EXERCISE AIM =>
For this exercise, retype every record below exactly and keep the pictures out.

Dataset excerpts:
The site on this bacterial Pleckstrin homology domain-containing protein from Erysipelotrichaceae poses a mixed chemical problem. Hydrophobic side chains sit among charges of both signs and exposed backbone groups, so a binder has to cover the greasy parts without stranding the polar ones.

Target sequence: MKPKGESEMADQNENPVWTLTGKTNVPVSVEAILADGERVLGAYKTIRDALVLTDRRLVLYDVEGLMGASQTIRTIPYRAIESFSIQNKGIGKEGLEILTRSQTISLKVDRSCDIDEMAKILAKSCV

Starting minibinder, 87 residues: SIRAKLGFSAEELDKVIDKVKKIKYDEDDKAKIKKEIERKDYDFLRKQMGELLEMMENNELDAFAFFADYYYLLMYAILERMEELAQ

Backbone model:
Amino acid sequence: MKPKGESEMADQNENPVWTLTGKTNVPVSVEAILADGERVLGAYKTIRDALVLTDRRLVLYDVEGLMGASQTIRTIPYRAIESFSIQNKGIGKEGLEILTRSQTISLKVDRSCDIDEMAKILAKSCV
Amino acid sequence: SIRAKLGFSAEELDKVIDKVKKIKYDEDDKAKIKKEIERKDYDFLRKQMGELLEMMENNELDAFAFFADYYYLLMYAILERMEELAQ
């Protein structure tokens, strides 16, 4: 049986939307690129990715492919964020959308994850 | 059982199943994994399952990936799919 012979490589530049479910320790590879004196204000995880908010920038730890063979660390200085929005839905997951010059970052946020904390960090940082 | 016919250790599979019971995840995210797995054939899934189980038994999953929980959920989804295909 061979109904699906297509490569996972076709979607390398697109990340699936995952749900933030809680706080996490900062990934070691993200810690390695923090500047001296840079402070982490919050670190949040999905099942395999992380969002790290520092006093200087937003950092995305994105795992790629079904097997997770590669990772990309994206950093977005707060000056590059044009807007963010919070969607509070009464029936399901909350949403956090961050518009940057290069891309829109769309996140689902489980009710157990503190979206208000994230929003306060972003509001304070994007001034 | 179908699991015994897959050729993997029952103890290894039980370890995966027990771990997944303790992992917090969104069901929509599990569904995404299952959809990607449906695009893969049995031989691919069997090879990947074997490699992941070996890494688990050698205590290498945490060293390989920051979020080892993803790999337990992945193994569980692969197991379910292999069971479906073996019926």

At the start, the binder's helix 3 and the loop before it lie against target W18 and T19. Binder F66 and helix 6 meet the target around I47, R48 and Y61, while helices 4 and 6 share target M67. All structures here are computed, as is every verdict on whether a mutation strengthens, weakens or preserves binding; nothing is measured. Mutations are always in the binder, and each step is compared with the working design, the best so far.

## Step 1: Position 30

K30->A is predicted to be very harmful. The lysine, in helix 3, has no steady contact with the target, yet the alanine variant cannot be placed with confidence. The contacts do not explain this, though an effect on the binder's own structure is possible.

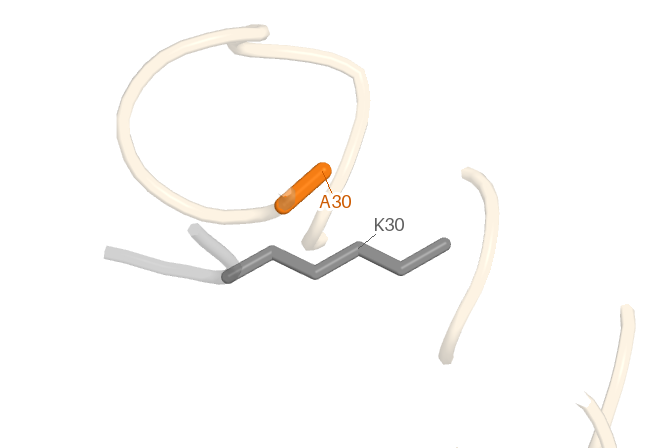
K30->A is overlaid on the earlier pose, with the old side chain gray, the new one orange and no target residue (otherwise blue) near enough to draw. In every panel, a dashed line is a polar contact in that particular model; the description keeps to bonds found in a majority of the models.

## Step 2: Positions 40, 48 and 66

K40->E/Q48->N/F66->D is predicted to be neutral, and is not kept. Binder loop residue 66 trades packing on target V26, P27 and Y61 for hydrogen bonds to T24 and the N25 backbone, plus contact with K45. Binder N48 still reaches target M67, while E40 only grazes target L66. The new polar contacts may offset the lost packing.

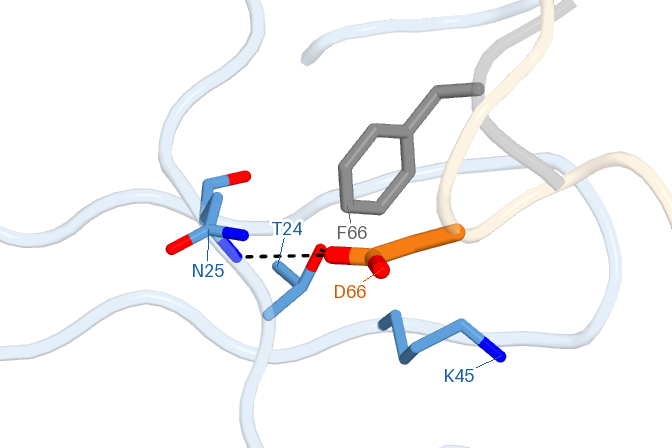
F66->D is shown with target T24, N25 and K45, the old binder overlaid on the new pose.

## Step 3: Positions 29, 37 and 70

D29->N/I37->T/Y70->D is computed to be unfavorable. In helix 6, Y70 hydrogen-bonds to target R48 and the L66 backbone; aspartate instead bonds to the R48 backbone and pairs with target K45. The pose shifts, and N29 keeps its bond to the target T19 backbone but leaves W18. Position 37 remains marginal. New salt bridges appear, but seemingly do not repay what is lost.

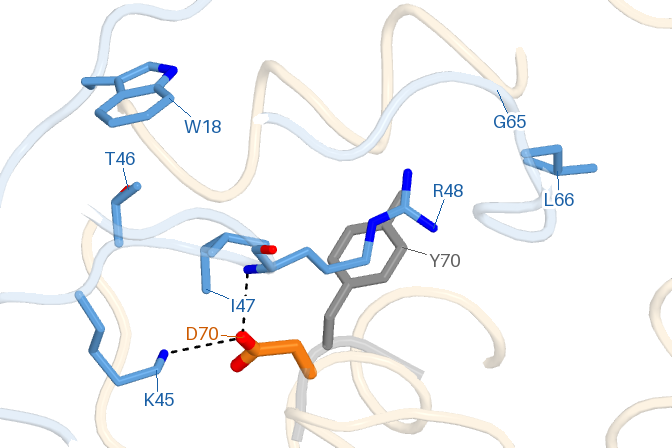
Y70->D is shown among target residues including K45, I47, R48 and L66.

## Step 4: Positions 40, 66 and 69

SOLUTION FOR THIS TASK =>
The site on this bacterial Pleckstrin homology domain-containing protein from Erysipelotrichaceae poses a mixed chemical problem. Hydrophobic side chains sit among charges of both signs and exposed backbone groups, so a binder has to cover the greasy parts without stranding the polar ones.

Target sequence: MKPKGESEMADQNENPVWTLTGKTNVPVSVEAILADGERVLGAYKTIRDALVLTDRRLVLYDVEGLMGASQTIRTIPYRAIESFSIQNKGIGKEGLEILTRSQTISLKVDRSCDIDEMAKILAKSCV

Starting minibinder, 87 residues: SIRAKLGFSAEELDKVIDKVKKIKYDEDDKAKIKKEIERKDYDFLRKQMGELLEMMENNELDAFAFFADYYYLLMYAILERMEELAQ

Backbone model:
Amino acid sequence: MKPKGESEMADQNENPVWTLTGKTNVPVSVEAILADGERVLGAYKTIRDALVLTDRRLVLYDVEGLMGASQTIRTIPYRAIESFSIQNKGIGKEGLEILTRSQTISLKVDRSCDIDEMAKILAKSCV
Amino acid sequence: SIRAKLGFSAEELDKVIDKVKKIKYDEDDKAKIKKEIERKDYDFLRKQMGELLEMMENNELDAFAFFADYYYLLMYAILERMEELAQ
């Protein structure tokens, strides 16, 4: 049986939307690129990715492919964020959308994850 | 059982199943994994399952990936799919 012979490589530049479910320790590879004196204000995880908010920038730890063979660390200085929005839905997951010059970052946020904390960090940082 | 016919250790599979019971995840995210797995054939899934189980038994999953929980959920989804295909 061979109904699906297509490569996972076709979607390398697109990340699936995952749900933030809680706080996490900062990934070691993200810690390695923090500047001296840079402070982490919050670190949040999905099942395999992380969002790290520092006093200087937003950092995305994105795992790629079904097997997770590669990772990309994206950093977005707060000056590059044009807007963010919070969607509070009464029936399901909350949403956090961050518009940057290069891309829109769309996140689902489980009710157990503190979206208000994230929003306060972003509001304070994007001034 | 179908699991015994897959050729993997029952103890290894039980370890995966027990771990997944303790992992917090969104069901929509599990569904995404299952959809990607449906695009893969049995031989691919069997090879990947074997490699992941070996890494688990050698205590290498945490060293390989920051979020080892993803790999337990992945193994569980692969197991379910292999069971479906073996019926």

At the start, the binder's helix 3 and the loop before it lie against target W18 and T19. Binder F66 and helix 6 meet the target around I47, R48 and Y61, while helices 4 and 6 share target M67. All structures here are computed, as is every verdict on whether a mutation strengthens, weakens or preserves binding; nothing is measured. Mutations are always in the binder, and each step is compared with the working design, the best so far.

## Step 1: Position 30

K30->A is predicted to be very harmful. The lysine, in helix 3, has no steady contact with the target, yet the alanine variant cannot be placed with confidence. The contacts do not explain this, though an effect on the binder's own structure is possible.

K30->A is overlaid on the earlier pose, with the old side chain gray, the new one orange and no target residue (otherwise blue) near enough to draw. In every panel, a dashed line is a polar contact in that particular model; the description keeps to bonds found in a majority of the models.

## Step 2: Positions 40, 48 and 66

K40->E/Q48->N/F66->D is predicted to be neutral, and is not kept. Binder loop residue 66 trades packing on target V26, P27 and Y61 for hydrogen bonds to T24 and the N25 backbone, plus contact with K45. Binder N48 still reaches target M67, while E40 only grazes target L66. The new polar contacts may offset the lost packing.

F66->D is shown with target T24, N25 and K45, the old binder overlaid on the new pose.

## Step 3: Positions 29, 37 and 70

D29->N/I37->T/Y70->D is computed to be unfavorable. In helix 6, Y70 hydrogen-bonds to target R48 and the L66 backbone; aspartate instead bonds to the R48 backbone and pairs with target K45. The pose shifts, and N29 keeps its bond to the target T19 backbone but leaves W18. Position 37 remains marginal. New salt bridges appear, but seemingly do not repay what is lost.

Y70->D is shown among target residues including K45, I47, R48 and L66.

## Step 4: Positions 40, 66 and 69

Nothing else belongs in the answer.